As suggested in the introduction there is little known of the expression of the other chicken PLUNC proteins. Ovocalyxin-36 was found to be expressed in the infundibulum, magnum, isthmus, and uterus of the female reproductive tract (Gautron et al., 2007), although these studies did not analyse expression in a comprehensive set of tissues. It has also been reported in proteomic studies of chicken eggs (Mann, 2008). More recent studies have also confirmed that members of this gene family are found in tissues associated with egg production and within eggs themselves (D’Alessandro et al., 2010; Dunn et al., 2009; Jonchère et al., 2010). Our studies suggest that rather than being expressed exclusively in reproductive tissues associated with egg production, the protein is abundantly expressed in the digestive tract. The other previously studied PLUNC protein, TENP, was initially found to be expressed in the adult and embryonic brain and retina, although again this study did not include a wide range of tissues (Yan and Wang, 1998). Consistent with our expression data, TENP protein has also been shown to be present in the magnum, the part of the female reproductive tract responsible for secretion of egg white as well as in egg white (Mann, 2008).
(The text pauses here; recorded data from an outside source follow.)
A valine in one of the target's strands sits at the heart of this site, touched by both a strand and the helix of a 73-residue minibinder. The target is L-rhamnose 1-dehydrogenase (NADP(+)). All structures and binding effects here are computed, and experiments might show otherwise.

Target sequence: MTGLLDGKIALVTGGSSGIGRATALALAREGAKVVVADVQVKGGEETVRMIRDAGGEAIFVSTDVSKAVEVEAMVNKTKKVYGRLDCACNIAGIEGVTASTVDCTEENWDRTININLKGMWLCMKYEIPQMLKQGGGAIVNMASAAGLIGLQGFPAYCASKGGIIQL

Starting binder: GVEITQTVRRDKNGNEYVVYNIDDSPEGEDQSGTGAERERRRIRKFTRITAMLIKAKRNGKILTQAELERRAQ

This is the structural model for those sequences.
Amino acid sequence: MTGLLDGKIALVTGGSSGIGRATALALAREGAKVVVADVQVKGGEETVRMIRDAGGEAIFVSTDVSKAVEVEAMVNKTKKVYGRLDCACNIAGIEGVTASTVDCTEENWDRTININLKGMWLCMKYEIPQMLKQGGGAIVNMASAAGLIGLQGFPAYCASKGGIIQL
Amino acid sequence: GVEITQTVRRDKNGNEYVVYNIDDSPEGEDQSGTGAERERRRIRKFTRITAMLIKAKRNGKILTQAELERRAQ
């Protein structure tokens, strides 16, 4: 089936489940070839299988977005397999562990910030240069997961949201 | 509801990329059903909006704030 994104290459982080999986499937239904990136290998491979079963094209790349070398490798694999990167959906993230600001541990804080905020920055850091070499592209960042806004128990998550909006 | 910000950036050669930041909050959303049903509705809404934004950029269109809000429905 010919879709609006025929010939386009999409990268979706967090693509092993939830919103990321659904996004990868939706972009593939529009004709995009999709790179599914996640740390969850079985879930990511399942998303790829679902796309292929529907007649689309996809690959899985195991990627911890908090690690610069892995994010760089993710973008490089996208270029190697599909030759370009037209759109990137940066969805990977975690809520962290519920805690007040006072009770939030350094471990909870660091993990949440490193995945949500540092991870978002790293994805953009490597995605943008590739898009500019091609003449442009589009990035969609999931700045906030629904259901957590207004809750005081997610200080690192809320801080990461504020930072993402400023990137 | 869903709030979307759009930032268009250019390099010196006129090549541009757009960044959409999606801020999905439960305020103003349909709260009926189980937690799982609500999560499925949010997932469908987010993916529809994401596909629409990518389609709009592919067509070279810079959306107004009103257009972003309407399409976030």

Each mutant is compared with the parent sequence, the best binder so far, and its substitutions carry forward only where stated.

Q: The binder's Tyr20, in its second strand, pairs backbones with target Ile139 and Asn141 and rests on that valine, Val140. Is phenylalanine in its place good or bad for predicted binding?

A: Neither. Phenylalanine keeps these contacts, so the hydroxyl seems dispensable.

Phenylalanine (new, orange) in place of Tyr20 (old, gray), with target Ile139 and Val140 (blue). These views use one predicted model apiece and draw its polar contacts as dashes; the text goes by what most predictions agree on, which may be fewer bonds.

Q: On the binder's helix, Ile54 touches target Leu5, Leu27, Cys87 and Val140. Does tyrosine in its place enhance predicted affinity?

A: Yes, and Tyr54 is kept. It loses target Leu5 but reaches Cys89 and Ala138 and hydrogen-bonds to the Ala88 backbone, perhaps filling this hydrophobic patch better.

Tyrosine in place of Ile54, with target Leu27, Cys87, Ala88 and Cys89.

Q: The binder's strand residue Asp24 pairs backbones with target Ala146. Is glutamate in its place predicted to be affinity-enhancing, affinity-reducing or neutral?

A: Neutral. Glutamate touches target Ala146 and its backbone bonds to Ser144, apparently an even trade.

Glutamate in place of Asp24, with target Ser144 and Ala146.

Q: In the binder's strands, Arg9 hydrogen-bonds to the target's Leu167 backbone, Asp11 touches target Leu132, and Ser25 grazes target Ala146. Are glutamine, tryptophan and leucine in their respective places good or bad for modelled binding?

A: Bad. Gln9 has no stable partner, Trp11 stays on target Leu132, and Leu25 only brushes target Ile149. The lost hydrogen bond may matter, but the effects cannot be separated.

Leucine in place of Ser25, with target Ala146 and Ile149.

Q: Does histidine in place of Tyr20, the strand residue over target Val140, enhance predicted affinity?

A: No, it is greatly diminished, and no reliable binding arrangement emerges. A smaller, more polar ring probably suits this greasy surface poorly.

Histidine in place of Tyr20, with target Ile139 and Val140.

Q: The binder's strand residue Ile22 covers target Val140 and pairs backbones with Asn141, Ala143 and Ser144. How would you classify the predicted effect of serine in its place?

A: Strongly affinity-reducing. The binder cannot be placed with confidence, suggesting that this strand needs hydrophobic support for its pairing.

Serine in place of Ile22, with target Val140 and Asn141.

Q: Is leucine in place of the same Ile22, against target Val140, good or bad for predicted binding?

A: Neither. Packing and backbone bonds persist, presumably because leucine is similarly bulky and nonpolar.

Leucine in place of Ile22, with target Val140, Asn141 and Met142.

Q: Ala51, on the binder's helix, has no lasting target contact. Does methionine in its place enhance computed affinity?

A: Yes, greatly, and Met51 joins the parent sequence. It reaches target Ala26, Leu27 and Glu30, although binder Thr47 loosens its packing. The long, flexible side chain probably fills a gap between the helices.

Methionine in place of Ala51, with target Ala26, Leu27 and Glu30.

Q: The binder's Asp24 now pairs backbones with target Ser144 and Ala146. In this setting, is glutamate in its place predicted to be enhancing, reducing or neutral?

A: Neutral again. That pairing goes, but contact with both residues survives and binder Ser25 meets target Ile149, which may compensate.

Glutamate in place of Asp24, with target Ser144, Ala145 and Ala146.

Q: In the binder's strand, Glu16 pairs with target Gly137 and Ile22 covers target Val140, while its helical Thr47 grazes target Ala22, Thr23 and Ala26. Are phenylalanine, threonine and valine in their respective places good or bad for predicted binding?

Although genes in the “LPLUNC” portion of the family exhibit a widespread distribution a number of the other genes, principally LPLUNC4 and LPLUNC6 are also expressed in the digestive tract. Currently there is no published evidence that mammalian orthologues of these genes are expressed in these tissues.

As the original murine PLUNC was found to be restricted to the upper respiratory tract and oral cavity (Weston et al., 1999) and we have subsequently shown that other family members are often highly expressed in this region (Bingle and Craven, 2002; Bingle et al., 2005, 2009, 2010), we were interested in identifying chicken PLUNCs that are expressed in these tissues. Our analysis suggests that a number of these genes are expressed in these tissues but that none of them exhibit specificity for the respiratory tract. Again, this may not be totally unexpected. The two most highly expressed pulmonary-restricted PLUNCs in human and mouse, are SPLUNC1 and LPLUNC1 (Bingle et al., 2005, 2010; Barnes et al., 2008), which are both absent in chicken. It remains an open question as to why the SPLUNC and LPLUNC1/5 arms of the wider protein family is absent below the therian lineage. It is tempting to speculate that these genes have co-evolved with the development of the alveolarised lung that first developed in the monotreme lineage (Ferner et al., 2009). Birds have previously been noted to lack other additional pulmonary genes. For example genes for Surfactant protein B and Surfactant protein C, both critical for the function and defence of the alveolarised lung have not as yet been reported in the chicken genome (Hogenkamp et al., 2006; Hughes, 2007). Recent studies have suggested that SPLUNCs may function as surfactant molecules (McDonald et al., 2009; Gakhar et al., 2010), and perhaps these functions are not essential for the avian lifestyle.

Conclusions

In summary, our comprehensive bioinformatic and expression analysis has identified a total of five PLUNC homologues in chicken, all of which appear to be LPLUNCs. They are structural orthologues of LPLUNC2, 3, 4 and 6. One additional avian-specific LPLUNC (BPI/LBP) has also been identified. Chicken orthologues of BPI, CETP, PLTP, BPIL2 have also been confirmed. In contrast to mammals, there appears to be no LBP in avians, which possibly attributes to the higher LPS sensitisation threshold in birds relative to mammals. Additional expression and functional analysis of this complex gene family are required to elucidate their putative host defence function.